The entry time-only price has risen from CHF 900 (17.01, 2017) to CHF 3,250 (37.02 Minimalist, 2024) — a 3.6× increase across seven years, roughly 20% compounded annually. The jumps line up with discrete product upgrades, not steady creep: 17.01 to 17.06 (steel case, sapphire markers, GPHG win) +39%; 17.06 to 17.09 (Design Language 2 sapphire indices) +56%; 17.09 to 37.02 (customised Sellita SW300.M1, Polar White lume, opening of Horologer MING SA in La Chaux-de-Fonds) +67%. Production volumes have risen even more steeply — from 150 watches in 2017 to an estimated ~3,000 a year today.

For context, ~15,000 cumulative Mings is less than Rolex produces in a single week, and the brand’s current annual output is what Rolex makes in roughly two and a half hours. Within independent watchmaking, Ming sits between the haute horlogerie houses (MB&F ~300/year, Greubel Forsey ~120/year, F.P. Journe ~900/year) and the larger independents (A. Lange & Söhne ~5,000/year, Richard Mille ~5,300/year). The original CHF 900 Ming is permanently behind us; the best-value current entry is the 57.04 Phoenix at CHF 6,250 — a monopusher chronograph that would have been Special Projects Cave territory in 2022 and is now Core Collection.

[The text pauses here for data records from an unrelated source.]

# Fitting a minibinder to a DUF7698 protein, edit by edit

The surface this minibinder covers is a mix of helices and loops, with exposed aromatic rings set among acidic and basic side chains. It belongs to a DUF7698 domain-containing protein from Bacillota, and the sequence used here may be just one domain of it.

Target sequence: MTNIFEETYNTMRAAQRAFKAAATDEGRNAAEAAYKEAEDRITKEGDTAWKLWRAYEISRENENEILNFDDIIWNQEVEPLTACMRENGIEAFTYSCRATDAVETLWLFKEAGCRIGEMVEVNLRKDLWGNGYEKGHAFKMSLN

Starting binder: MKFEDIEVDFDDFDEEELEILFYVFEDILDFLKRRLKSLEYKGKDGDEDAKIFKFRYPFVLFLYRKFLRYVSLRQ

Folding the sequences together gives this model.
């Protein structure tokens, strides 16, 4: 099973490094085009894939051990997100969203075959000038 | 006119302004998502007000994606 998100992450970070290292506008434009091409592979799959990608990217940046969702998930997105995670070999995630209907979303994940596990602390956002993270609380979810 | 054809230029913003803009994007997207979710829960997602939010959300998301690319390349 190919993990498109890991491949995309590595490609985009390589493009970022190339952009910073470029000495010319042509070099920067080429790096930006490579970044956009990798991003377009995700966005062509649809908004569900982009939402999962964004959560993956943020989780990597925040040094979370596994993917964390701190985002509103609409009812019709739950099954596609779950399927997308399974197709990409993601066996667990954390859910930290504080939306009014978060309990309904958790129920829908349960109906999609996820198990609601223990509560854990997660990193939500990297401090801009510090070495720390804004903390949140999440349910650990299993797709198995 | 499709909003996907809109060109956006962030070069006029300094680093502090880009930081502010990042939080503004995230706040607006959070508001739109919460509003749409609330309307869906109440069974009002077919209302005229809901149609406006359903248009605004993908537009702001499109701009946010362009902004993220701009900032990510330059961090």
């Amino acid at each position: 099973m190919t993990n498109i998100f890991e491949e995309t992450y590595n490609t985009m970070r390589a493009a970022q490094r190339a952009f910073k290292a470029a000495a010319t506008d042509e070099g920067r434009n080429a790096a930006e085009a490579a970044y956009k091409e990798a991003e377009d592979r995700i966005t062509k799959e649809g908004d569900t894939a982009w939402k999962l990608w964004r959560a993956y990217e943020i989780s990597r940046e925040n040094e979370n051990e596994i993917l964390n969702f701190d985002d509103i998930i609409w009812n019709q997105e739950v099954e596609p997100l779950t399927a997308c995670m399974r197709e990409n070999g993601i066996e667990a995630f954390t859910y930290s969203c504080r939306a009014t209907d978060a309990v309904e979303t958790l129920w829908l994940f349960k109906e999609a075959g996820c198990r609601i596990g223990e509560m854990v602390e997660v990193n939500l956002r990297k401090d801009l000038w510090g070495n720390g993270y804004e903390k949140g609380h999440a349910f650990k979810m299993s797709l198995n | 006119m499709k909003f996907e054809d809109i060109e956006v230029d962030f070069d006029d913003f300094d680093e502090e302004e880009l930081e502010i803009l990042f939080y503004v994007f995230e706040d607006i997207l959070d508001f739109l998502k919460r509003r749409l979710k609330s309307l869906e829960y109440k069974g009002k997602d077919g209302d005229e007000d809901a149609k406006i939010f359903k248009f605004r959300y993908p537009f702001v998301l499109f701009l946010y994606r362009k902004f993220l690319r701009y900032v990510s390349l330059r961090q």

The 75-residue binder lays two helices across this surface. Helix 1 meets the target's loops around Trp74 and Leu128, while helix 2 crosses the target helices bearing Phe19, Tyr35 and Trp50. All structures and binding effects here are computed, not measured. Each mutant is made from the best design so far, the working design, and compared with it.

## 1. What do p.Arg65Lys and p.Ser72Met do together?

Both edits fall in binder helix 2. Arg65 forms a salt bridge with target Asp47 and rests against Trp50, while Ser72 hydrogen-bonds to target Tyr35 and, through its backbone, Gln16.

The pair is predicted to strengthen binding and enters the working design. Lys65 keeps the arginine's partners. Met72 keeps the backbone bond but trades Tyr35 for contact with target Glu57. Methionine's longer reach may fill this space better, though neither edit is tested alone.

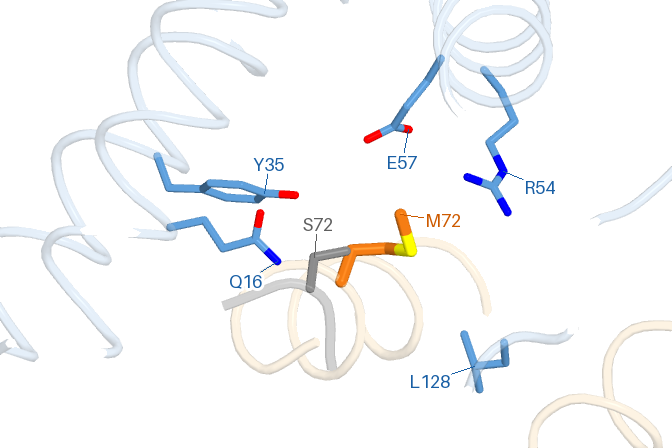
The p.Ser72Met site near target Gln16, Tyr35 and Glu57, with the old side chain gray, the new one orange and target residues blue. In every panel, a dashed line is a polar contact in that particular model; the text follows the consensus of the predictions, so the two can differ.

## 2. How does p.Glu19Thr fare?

Chart showing Ming's entry time-only retail price in CHF rising from 900 in 2017 to 3,250 in 2024, plotted against estimated annual production volumes climbing from 150 to roughly 3,000 units.
Ming growth, 2017–2026: retail prices and production volumes Source: myhora.

Where Ming sits now

Ming is no longer the CHF 900 oddity that arrived in 2017. Prices have run ahead of the brand’s founding thesis — that the watches collectors wanted didn’t exist at sensible money — and the entry point has moved from approachable curiosity to considered purchase. The 57.04 Phoenix at CHF 6,250 is strong value for what’s inside the case. It is also not what Ming Thein described from a return flight in 2014.

What hasn’t changed is the design discipline. Across nine years and 75 references the language is consistent enough that a Ming is recognisable across a room — a claim very few independents can make, and one no Swiss brand at this annual volume can. The new La Chaux-de-Fonds facility will resolve the Swiss-Made footnote. It will also test whether a network brand designed in Kuala Lumpur and assembled by Manufacture Schwarz-Etienne can remain itself once final assembly comes in-house.

For now, Ming is the most coherent design voice in independent watchmaking under CHF 10,000, and the only brand at its scale that treats each case family as a finite project rather than a permanent SKU. Whether that holds as the catalogue moves further upmarket is what we’ll be watching.